* What needs to be done:
Select the lines of the records containing the word "gray" and list them.

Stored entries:
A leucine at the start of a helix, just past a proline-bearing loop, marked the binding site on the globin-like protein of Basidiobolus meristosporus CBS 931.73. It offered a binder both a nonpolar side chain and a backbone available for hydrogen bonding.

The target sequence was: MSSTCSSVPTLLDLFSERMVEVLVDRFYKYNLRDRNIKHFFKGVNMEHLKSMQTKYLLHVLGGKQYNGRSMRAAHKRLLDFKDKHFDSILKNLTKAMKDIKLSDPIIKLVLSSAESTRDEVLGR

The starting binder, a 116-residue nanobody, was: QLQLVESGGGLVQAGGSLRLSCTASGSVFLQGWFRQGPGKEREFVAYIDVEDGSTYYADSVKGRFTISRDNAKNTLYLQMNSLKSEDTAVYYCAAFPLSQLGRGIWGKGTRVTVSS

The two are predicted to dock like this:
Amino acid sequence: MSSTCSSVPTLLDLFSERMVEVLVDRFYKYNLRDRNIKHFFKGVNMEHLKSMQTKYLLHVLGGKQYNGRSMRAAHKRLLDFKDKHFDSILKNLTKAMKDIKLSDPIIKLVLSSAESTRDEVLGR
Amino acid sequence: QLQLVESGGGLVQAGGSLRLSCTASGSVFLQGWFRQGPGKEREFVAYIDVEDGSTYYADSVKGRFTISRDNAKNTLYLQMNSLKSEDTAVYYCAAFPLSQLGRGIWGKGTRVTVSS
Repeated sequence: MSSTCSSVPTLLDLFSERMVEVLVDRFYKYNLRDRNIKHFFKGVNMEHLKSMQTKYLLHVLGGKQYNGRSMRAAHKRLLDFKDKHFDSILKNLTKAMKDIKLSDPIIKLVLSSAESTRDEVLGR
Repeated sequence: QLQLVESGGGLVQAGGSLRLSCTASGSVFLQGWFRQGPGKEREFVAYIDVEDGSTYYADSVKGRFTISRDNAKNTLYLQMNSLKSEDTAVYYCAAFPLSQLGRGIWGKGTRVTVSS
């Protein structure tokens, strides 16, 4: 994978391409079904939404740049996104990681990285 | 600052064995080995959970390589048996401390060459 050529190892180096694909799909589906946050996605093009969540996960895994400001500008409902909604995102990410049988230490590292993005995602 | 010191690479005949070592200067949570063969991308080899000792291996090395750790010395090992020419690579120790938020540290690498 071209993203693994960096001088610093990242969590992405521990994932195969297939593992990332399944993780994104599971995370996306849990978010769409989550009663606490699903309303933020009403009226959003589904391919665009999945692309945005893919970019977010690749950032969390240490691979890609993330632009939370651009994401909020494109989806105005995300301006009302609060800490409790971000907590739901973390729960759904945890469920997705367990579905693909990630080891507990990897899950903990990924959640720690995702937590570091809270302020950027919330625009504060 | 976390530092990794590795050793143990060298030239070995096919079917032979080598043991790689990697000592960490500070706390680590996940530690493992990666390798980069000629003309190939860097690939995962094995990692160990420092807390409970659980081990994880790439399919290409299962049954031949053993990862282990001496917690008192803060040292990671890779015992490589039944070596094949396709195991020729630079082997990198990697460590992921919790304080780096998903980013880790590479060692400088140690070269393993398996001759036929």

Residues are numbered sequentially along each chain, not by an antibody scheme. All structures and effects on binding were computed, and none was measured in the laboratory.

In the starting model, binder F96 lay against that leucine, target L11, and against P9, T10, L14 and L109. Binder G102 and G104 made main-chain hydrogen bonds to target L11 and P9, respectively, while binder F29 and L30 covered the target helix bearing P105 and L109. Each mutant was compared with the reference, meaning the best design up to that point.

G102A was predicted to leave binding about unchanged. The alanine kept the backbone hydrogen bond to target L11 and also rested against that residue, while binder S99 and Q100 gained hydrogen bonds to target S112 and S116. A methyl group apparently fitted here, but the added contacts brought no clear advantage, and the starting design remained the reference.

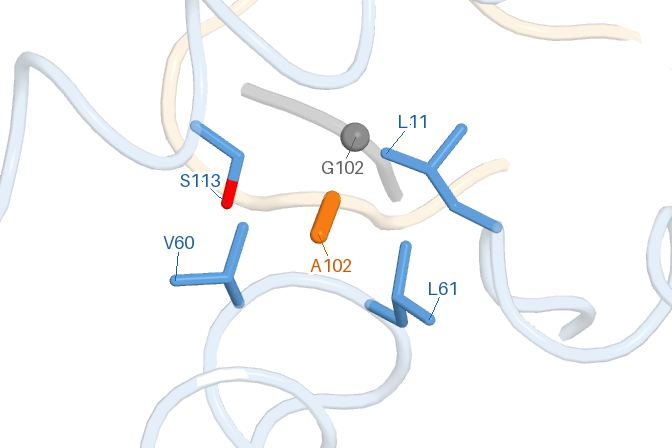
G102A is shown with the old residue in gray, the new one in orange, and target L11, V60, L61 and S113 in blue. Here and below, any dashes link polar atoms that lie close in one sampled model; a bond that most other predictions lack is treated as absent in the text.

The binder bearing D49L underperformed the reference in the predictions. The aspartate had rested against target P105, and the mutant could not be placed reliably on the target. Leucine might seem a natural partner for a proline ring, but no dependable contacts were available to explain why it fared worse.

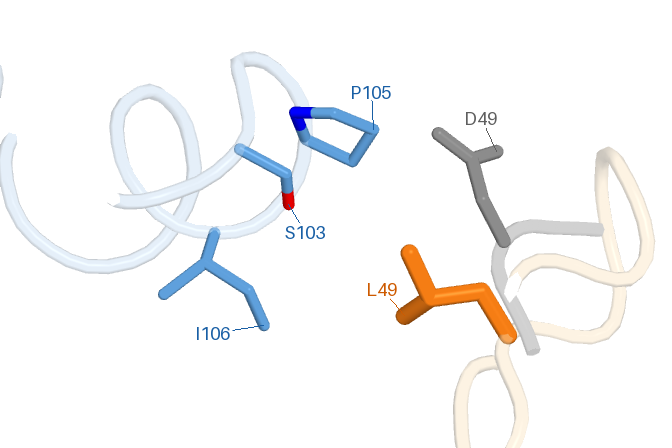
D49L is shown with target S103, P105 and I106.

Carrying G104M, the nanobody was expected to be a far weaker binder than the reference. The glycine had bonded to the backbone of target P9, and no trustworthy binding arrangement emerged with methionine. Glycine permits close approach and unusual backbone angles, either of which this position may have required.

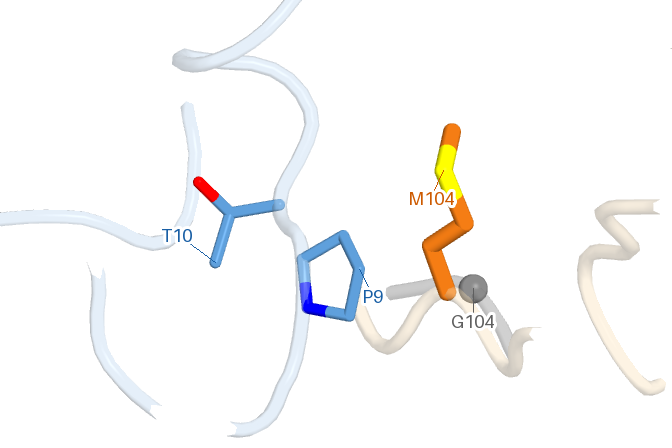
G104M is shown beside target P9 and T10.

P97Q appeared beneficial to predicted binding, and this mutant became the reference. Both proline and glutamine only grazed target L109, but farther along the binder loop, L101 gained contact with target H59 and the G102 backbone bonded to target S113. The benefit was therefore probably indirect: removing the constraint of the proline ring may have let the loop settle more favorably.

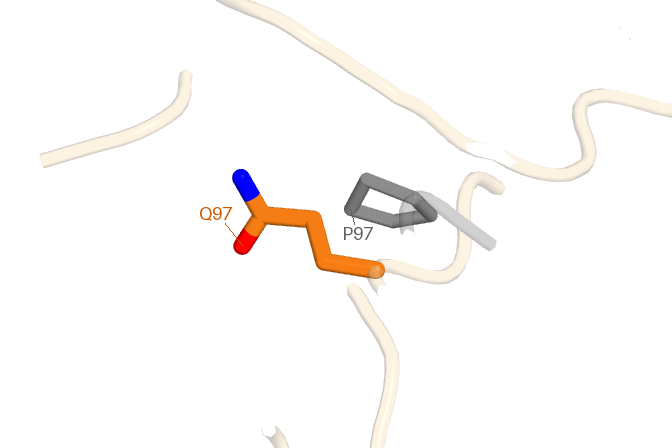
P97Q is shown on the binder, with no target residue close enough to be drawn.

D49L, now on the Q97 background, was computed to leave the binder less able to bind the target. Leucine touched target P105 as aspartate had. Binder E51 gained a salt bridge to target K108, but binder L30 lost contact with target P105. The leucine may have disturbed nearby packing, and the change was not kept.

* * *

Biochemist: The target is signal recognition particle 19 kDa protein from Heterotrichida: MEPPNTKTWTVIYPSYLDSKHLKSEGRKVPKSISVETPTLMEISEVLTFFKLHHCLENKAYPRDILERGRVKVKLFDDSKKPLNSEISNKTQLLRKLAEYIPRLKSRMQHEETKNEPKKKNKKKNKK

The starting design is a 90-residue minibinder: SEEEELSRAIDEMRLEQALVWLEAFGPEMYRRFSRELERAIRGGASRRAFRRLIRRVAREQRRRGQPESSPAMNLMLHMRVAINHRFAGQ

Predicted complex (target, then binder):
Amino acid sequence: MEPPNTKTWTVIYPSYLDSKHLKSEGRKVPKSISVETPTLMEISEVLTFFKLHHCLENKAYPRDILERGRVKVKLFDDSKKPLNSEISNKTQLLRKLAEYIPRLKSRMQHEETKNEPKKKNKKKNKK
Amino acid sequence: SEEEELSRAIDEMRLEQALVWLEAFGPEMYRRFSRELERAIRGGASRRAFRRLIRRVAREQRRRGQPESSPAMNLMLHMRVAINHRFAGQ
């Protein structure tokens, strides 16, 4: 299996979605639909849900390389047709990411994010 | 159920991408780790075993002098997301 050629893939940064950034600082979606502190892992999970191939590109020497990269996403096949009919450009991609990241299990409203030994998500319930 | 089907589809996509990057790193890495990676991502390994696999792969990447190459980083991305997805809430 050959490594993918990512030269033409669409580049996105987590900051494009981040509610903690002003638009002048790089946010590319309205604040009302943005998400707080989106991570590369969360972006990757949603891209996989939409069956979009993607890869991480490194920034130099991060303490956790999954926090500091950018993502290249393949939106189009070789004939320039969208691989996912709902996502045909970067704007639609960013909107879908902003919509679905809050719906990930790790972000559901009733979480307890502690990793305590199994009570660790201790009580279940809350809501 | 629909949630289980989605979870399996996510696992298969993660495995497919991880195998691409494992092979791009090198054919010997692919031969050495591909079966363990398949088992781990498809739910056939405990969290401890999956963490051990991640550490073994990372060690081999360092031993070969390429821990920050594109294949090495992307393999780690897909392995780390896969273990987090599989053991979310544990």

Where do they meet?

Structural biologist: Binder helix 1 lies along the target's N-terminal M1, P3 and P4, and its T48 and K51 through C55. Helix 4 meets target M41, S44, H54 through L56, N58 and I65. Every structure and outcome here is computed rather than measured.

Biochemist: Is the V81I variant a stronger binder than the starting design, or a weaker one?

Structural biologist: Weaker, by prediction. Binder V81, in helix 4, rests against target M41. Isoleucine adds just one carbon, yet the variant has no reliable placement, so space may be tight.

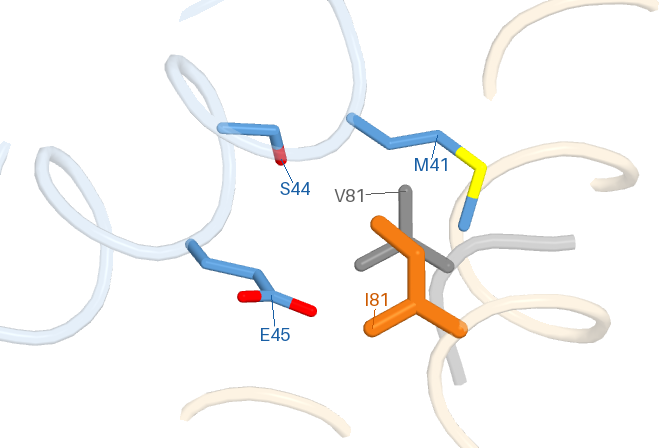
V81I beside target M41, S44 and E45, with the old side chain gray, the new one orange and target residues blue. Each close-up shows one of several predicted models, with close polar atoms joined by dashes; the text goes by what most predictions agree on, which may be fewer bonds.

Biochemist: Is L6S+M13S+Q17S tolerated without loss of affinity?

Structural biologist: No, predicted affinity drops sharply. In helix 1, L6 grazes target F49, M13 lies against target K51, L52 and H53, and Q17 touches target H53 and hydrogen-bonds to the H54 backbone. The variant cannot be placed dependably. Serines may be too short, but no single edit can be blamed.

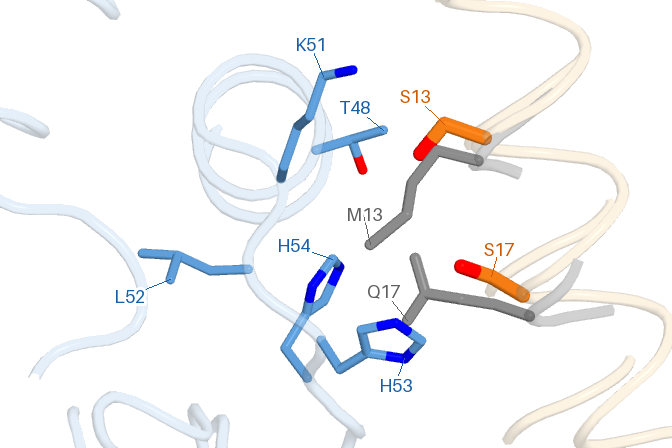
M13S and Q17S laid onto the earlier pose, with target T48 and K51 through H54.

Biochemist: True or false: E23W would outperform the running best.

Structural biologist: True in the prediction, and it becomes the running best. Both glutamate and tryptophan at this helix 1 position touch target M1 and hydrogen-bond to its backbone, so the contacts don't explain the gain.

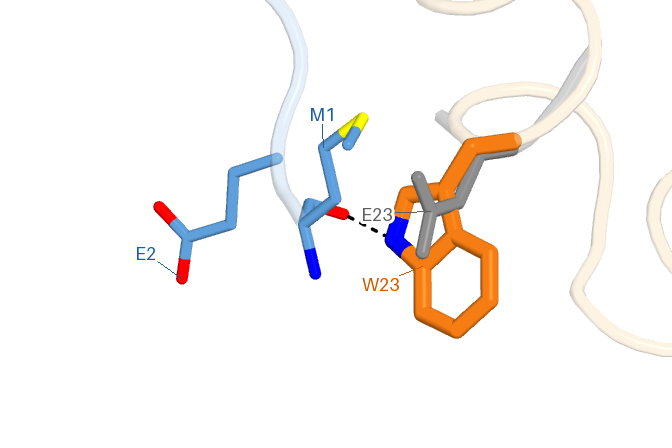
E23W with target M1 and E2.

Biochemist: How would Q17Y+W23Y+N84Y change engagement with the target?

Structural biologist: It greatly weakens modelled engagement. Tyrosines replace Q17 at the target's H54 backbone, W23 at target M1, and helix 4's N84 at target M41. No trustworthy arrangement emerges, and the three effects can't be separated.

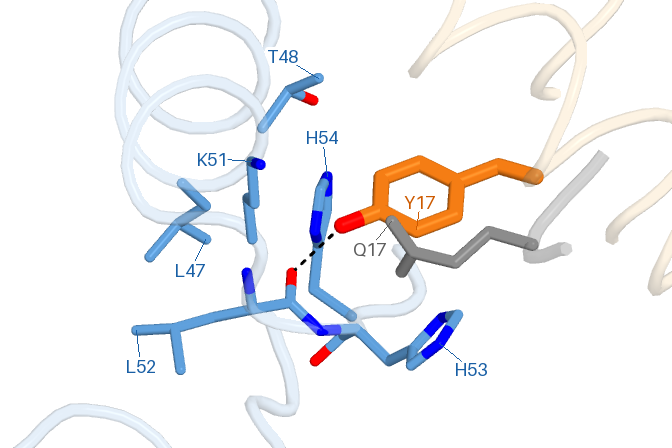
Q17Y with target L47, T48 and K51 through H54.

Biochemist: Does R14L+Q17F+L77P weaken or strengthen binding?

* Answer to the problem:
G102A is shown with the old residue in gray, the new one in orange, and target L11, V60, L61 and S113 in blue. Here and below, any dashes link polar atoms that lie close in one sampled model; a bond that most other predictions lack is treated as absent in the text.
V81I beside target M41, S44 and E45, with the old side chain gray, the new one orange and target residues blue. Each close-up shows one of several predicted models, with close polar atoms joined by dashes; the text goes by what most predictions agree on, which may be fewer bonds.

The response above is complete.